**What is expected**:
Pull each line holding "MNTAHSEDVESRRKRLRFRSHYRGMKEMDLLMGSFAVSHIDEFGHEQLDFYEALLDADDLDVWSWITGKPAPNDFDTPVLQMIRDFKFYEHNN" out of the entries below.

**Stored data**:
====================

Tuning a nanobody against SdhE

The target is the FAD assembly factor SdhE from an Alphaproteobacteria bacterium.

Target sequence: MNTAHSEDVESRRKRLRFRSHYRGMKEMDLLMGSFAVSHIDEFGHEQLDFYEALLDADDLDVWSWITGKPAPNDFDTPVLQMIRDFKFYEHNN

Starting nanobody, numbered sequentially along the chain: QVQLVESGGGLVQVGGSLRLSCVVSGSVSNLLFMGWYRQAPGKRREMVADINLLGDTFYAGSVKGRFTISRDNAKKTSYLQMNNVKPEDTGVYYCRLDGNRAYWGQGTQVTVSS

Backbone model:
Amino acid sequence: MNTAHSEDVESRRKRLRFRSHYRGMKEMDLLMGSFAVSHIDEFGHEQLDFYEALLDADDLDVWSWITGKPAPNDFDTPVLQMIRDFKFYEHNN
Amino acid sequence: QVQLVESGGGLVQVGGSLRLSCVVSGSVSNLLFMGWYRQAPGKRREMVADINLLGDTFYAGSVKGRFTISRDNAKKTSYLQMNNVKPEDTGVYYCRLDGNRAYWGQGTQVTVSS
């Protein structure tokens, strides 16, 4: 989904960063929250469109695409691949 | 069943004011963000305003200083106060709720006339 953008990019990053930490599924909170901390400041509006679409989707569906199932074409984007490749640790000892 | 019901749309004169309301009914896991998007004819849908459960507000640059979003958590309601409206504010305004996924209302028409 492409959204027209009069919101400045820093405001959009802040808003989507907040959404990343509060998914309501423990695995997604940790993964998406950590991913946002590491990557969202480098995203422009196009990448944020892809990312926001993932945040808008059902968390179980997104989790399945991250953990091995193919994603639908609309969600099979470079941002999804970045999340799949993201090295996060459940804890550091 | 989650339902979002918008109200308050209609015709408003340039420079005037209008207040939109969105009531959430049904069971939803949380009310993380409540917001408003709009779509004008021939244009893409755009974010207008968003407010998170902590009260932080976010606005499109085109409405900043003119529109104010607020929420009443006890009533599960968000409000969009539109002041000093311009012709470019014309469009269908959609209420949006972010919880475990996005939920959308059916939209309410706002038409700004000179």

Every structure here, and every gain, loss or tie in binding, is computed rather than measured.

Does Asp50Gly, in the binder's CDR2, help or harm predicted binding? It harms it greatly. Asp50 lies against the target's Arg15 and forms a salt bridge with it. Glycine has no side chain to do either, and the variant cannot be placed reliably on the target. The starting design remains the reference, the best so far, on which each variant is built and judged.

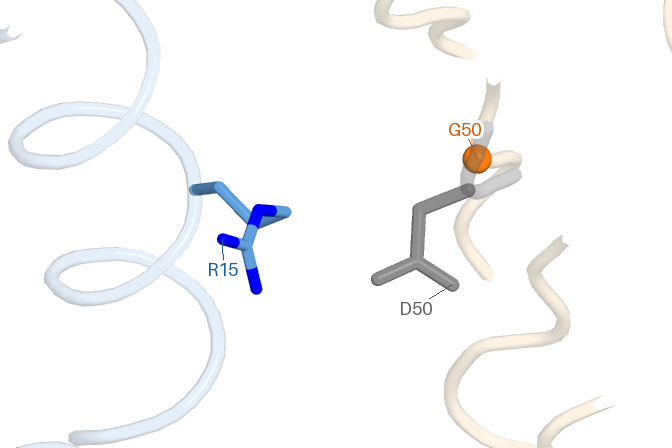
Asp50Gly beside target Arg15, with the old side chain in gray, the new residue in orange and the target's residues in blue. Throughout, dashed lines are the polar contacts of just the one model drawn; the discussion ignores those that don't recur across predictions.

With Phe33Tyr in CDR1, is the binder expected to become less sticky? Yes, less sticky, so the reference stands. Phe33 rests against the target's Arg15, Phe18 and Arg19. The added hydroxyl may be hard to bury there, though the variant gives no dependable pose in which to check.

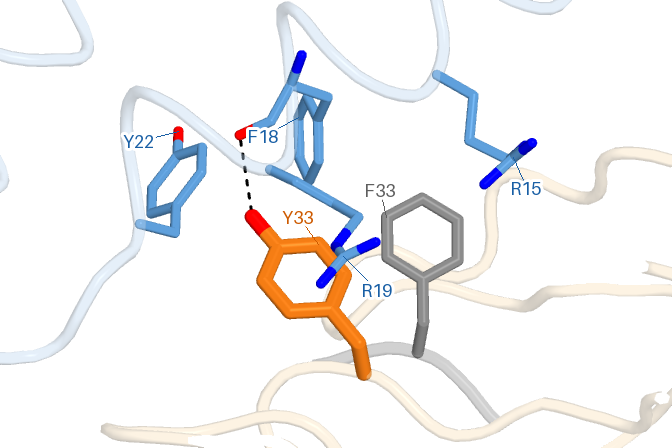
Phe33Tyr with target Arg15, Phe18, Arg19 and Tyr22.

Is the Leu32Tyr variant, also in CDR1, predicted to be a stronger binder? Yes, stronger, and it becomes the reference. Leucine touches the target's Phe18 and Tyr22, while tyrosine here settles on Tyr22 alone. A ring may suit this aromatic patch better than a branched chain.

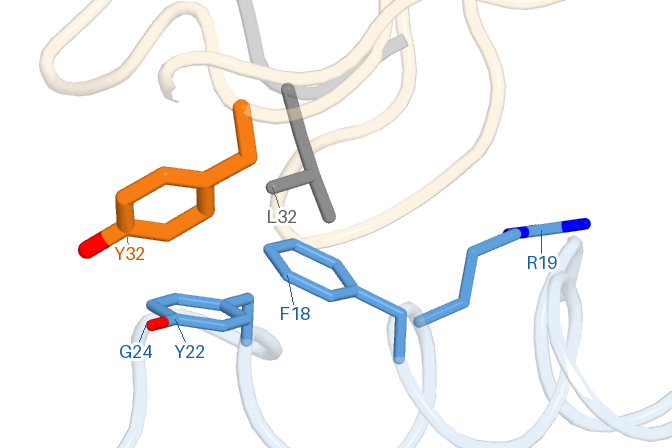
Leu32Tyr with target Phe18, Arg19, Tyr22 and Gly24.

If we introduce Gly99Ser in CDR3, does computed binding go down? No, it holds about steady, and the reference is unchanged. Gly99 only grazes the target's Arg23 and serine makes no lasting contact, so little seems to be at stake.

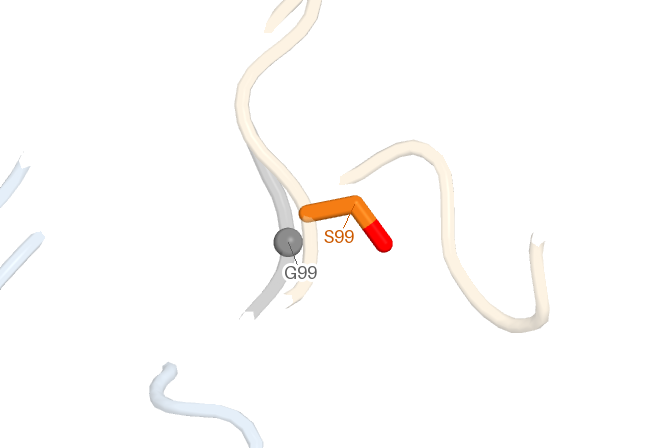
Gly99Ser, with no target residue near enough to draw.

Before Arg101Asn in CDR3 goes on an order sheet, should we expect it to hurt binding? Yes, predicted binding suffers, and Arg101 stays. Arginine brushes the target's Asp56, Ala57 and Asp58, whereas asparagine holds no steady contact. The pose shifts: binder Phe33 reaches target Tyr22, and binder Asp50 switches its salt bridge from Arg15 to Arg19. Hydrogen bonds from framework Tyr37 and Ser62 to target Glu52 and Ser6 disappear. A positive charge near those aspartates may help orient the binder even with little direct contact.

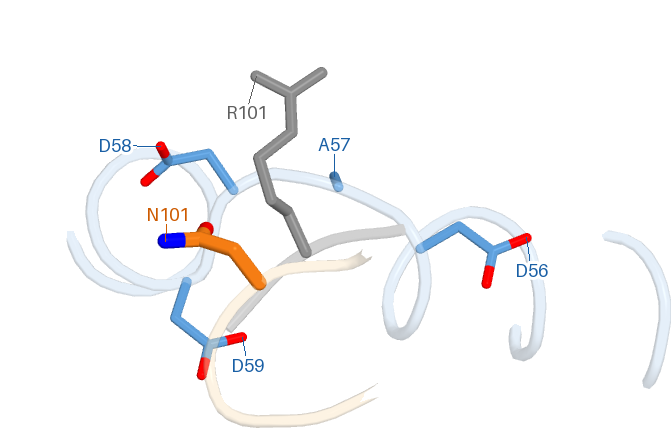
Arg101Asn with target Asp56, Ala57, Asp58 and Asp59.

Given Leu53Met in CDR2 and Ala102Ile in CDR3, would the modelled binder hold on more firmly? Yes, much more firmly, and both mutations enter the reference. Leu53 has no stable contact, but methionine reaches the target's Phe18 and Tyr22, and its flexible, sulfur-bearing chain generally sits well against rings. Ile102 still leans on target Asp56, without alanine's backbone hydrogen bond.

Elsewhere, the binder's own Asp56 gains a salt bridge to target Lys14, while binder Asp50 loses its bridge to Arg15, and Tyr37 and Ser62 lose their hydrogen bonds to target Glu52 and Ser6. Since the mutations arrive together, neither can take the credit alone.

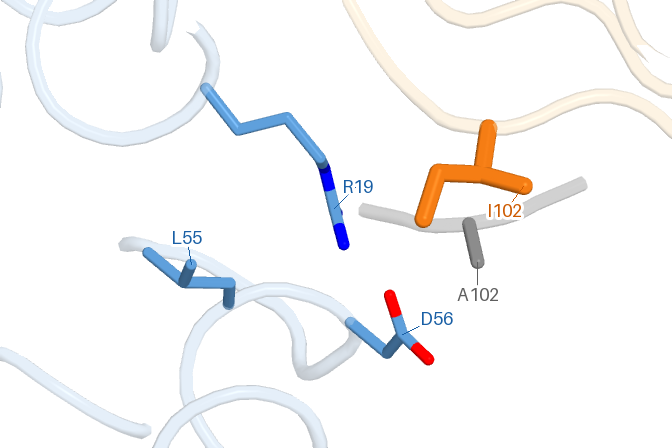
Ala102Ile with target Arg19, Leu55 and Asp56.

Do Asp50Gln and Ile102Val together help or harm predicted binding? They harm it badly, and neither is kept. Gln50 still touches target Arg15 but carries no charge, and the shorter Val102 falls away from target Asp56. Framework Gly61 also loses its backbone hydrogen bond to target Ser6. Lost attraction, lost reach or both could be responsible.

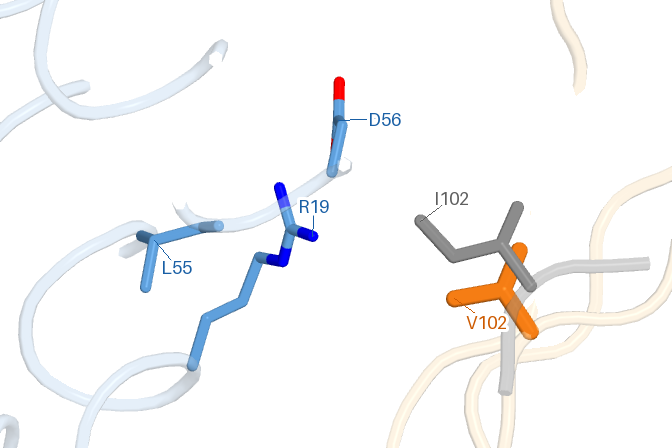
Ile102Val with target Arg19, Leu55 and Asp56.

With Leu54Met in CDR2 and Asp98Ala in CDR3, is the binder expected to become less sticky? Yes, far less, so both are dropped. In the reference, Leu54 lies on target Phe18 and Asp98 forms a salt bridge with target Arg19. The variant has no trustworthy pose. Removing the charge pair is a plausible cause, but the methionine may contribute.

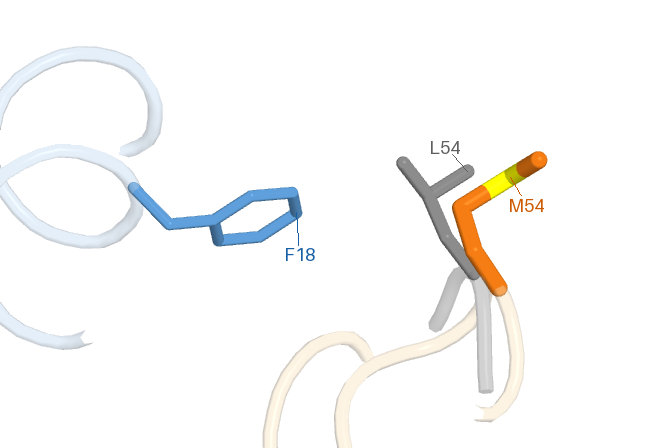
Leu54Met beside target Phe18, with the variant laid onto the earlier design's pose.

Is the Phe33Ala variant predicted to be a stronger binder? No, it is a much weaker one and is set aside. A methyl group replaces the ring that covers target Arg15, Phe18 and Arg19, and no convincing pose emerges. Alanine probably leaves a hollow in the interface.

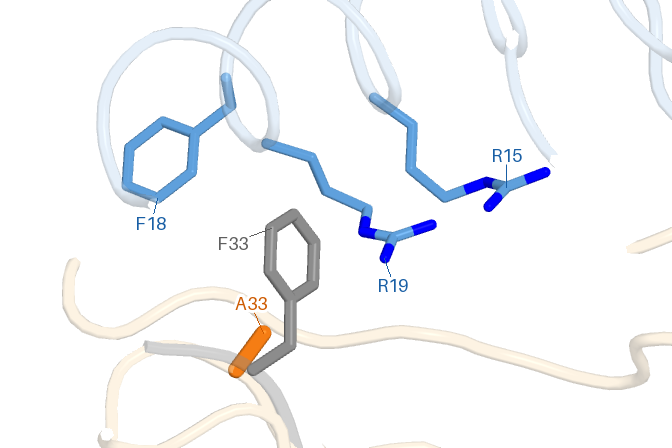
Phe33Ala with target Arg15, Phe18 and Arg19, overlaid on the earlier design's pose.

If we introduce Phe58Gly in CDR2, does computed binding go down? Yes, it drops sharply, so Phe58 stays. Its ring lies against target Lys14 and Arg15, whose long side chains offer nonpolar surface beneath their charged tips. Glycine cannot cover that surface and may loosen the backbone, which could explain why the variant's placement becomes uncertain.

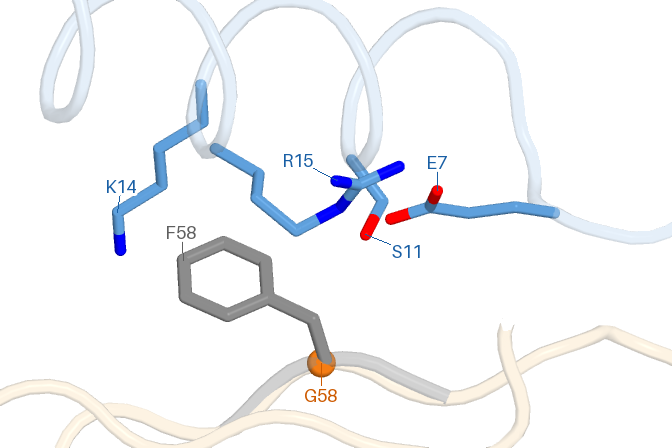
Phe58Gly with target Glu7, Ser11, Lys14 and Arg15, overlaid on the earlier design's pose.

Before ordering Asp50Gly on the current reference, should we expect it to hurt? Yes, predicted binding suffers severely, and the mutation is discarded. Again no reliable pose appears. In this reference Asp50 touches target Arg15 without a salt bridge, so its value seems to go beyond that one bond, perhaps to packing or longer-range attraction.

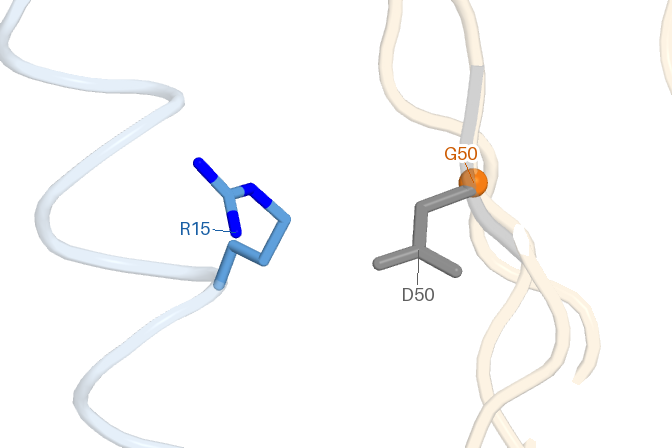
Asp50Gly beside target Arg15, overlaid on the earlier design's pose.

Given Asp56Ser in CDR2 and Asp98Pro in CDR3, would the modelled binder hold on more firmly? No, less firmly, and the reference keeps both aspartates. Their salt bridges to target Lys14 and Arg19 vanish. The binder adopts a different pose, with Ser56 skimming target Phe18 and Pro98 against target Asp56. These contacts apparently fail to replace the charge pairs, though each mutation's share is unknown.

====================

**Answer area**:
Target sequence: MNTAHSEDVESRRKRLRFRSHYRGMKEMDLLMGSFAVSHIDEFGHEQLDFYEALLDADDLDVWSWITGKPAPNDFDTPVLQMIRDFKFYEHNN
Amino acid sequence: MNTAHSEDVESRRKRLRFRSHYRGMKEMDLLMGSFAVSHIDEFGHEQLDFYEALLDADDLDVWSWITGKPAPNDFDTPVLQMIRDFKFYEHNN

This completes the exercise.